Exercise:
All lines between the start of the listing below and the line containing "Computed backbone of", inclusive, must be repeated exactly.

Extracted records section start

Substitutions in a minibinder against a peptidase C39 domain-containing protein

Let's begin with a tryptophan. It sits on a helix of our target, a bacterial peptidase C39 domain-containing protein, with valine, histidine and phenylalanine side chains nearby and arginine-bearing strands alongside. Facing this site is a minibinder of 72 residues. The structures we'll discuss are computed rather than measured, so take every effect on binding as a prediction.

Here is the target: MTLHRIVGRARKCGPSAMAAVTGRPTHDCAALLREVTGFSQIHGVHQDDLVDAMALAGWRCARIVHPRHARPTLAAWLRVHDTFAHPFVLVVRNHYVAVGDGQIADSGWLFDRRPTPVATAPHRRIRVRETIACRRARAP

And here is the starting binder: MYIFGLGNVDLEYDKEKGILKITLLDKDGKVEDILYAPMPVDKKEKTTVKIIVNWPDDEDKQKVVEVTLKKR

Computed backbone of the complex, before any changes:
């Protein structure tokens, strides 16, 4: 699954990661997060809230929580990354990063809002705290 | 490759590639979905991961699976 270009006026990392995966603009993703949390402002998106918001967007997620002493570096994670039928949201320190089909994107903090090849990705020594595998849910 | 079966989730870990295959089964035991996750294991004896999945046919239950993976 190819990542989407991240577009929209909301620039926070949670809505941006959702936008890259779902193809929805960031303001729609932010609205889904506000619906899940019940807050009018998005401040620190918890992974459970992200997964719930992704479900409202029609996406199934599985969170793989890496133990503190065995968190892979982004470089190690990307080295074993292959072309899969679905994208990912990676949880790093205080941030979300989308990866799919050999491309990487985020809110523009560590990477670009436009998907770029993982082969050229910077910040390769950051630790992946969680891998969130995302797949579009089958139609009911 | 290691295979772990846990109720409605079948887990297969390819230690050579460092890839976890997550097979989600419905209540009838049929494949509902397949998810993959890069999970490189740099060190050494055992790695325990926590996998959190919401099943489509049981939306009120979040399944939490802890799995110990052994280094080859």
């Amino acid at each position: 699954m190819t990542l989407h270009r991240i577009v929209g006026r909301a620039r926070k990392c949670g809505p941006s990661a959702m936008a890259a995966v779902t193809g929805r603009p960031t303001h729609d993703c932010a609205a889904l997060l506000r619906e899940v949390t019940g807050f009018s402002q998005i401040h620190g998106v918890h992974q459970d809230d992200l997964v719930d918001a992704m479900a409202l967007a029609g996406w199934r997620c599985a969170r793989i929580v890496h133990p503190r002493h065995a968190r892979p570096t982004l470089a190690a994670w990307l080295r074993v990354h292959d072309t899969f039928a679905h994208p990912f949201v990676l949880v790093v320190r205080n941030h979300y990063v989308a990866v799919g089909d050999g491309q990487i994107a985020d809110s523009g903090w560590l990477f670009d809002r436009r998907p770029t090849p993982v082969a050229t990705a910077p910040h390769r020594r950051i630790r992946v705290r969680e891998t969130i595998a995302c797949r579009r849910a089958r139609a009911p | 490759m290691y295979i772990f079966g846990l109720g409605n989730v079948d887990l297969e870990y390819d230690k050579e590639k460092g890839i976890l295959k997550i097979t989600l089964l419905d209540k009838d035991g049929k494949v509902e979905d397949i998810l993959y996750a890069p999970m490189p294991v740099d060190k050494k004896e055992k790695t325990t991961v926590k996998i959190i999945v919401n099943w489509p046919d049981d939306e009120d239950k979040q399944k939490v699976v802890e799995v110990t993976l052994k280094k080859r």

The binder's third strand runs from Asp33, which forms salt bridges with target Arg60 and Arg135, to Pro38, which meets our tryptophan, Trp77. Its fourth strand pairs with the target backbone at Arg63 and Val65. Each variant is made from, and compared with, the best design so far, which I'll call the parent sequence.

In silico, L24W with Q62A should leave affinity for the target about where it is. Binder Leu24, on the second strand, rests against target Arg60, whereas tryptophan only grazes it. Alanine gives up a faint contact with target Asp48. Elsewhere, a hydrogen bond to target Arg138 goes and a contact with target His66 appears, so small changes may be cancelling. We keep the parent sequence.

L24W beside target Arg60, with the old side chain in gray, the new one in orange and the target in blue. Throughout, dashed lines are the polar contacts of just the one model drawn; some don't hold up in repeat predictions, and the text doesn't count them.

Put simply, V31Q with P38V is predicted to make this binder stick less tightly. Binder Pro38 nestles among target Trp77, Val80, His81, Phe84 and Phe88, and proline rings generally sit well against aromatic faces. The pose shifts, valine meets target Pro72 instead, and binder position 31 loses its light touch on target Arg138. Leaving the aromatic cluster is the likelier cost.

Extracted records section end

Answer for the task:
Substitutions in a minibinder against a peptidase C39 domain-containing protein

Let's begin with a tryptophan. It sits on a helix of our target, a bacterial peptidase C39 domain-containing protein, with valine, histidine and phenylalanine side chains nearby and arginine-bearing strands alongside. Facing this site is a minibinder of 72 residues. The structures we'll discuss are computed rather than measured, so take every effect on binding as a prediction.

Here is the target: MTLHRIVGRARKCGPSAMAAVTGRPTHDCAALLREVTGFSQIHGVHQDDLVDAMALAGWRCARIVHPRHARPTLAAWLRVHDTFAHPFVLVVRNHYVAVGDGQIADSGWLFDRRPTPVATAPHRRIRVRETIACRRARAP

And here is the starting binder: MYIFGLGNVDLEYDKEKGILKITLLDKDGKVEDILYAPMPVDKKEKTTVKIIVNWPDDEDKQKVVEVTLKKR

Computed backbone of the complex, before any changes:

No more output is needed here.